À moins de trois mois de mon séjour au Japon, je concentre mes Méditations, je lyophilise mes Lamentations, je n’écris mes Contemplations que d’un œil et mes Illuminations de l’autre.

 

une brique

un karatéka

trois haïkus

mercredi 5 février 2025

5784

Le pou du panda n’a le droit de reculer que pour prendre.

 

Je suis aussi un écrivain fantôme. Chaque jour me viennent des phrases ou des idées (même chose) que je néglige de noter, pensant les retenir et que j’oublie pourtant. J’ai déjà évoqué la trace cuisante qui en reste dans ma conscience, cette impression d’un cerveau lésé. La perte est irrémédiable, mais mon dépit peu glorieux ressemble à celui de l’affairiste cupide qui a raté une bonne occasion de s’enrichir. Je préfère maintenant me dire que je donne de la lecture aux esprits des morts. Autofictif dissout dans l’éther.

 

Promenons-nous sans crainte dans le marais, il y a toujours une libellule pour hélitreuiller ceux qui s’enlisent.

mardi 4 février 2025

5783

saisit

avec ses baguettes

un haïku

 

À moins de trois mois de mon séjour au Japon, déjà je comprime mes alexandrins, je compacte mes stances.

 

marche

dans son jardin zen

sur le râteau

lundi 3 février 2025

5782

Une meringue ! Une meringue en lieu et place de l’amande chocolatée qui accompagne depuis toujours mon allongé dans le café où j’ai mes habitudes ! Où j’avais mes habitudes, devrais-je dire, car l’amande chocolatée en était une, et une solide.

 

Je m’en trouve fort contrit et mécontent alors même que je pourrais me réjouir, car je préfère – et de loin – les meringues aux amandes chocolatées.

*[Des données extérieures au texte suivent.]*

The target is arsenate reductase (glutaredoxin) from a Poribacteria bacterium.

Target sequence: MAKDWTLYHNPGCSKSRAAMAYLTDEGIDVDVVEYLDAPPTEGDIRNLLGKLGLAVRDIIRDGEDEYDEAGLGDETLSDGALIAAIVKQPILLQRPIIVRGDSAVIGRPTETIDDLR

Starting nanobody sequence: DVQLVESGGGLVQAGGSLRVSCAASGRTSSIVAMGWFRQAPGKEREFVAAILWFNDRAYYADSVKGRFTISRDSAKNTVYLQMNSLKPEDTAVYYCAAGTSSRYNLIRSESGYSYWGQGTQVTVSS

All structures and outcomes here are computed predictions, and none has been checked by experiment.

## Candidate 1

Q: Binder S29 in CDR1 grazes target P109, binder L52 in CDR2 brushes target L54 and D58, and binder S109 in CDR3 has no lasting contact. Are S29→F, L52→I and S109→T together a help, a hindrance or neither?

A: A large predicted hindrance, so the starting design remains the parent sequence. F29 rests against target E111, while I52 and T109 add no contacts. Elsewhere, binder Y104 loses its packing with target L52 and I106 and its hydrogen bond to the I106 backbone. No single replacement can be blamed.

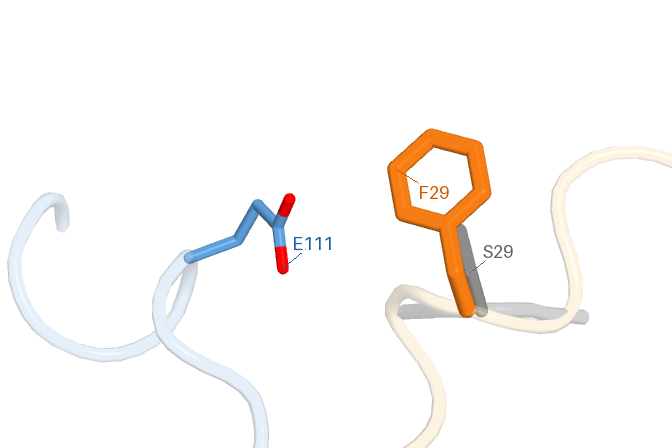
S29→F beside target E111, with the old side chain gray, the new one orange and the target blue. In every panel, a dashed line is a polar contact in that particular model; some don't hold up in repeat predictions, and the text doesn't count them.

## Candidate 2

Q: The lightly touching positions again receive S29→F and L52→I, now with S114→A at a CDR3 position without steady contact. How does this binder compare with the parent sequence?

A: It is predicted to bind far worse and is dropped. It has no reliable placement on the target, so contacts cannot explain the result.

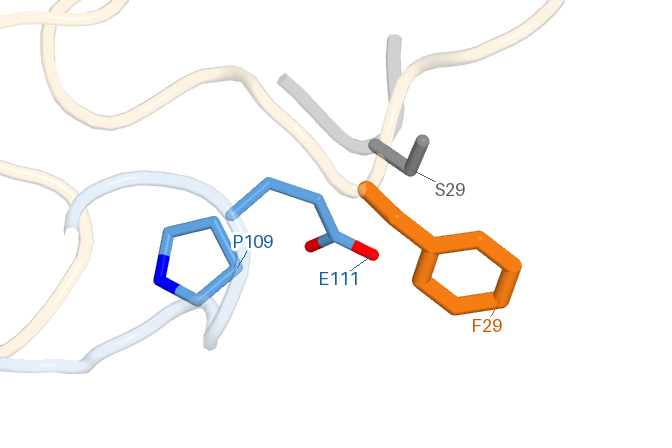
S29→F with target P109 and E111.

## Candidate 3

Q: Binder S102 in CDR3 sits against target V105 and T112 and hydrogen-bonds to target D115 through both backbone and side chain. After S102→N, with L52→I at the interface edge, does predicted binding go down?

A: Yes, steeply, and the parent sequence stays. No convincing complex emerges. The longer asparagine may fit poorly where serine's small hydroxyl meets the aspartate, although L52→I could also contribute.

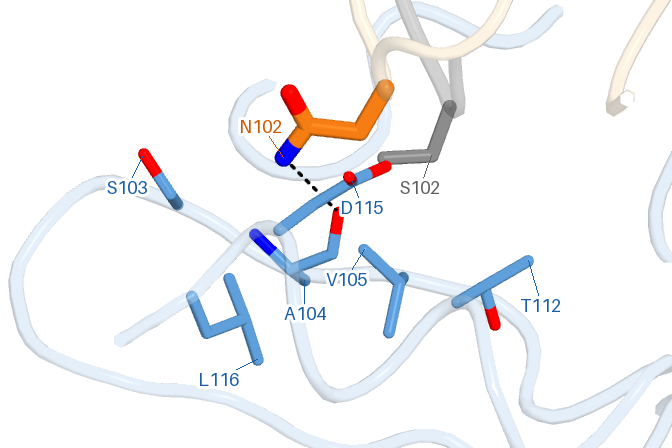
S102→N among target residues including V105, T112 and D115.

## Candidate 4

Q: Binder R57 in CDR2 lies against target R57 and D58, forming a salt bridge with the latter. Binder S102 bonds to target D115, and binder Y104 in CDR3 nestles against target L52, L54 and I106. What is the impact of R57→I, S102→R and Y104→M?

Au vrai, je n’aime pas beaucoup les amandes chocolatées, tandis que je raffole des meringues.

 

Mais il faut croire que nous tenons aussi, et au moins autant qu’aux bonnes, à nos mauvaises habitudes.

dimanche 2 février 2025

5781

La maladie, la misère, le deuil, le désespoir amoureux… il y aurait un ring où livrer ces combats. On en serait quitte sitôt redescendu, et peinard.

 

Le mimosa fane instantanément dans le vase, comme toujours d’ailleurs le feu dans l’eau.

 

Les aristocrates à la lanterne ! Le prince charmant prend du ventre et perd ses cheveux. Qu’on lui coupe la queue !

 

samedi 1 février 2025

5780

Le garçon est si revêche, si renfrogné que je lui commande sans hésitation un café latte, sachant que, dans ce bar, l’usage est de dessiner avec de la poudre de cacao deux grands yeux rieurs et un bon sourire à la surface.

 

Parfait ambidextre écrit de la main droite, efface de la main gauche.

 

Sur la banquise immense, on ne voit qu’elle – la puce de l’ours polaire. On la fuira sous peine d’être saigné à blanc.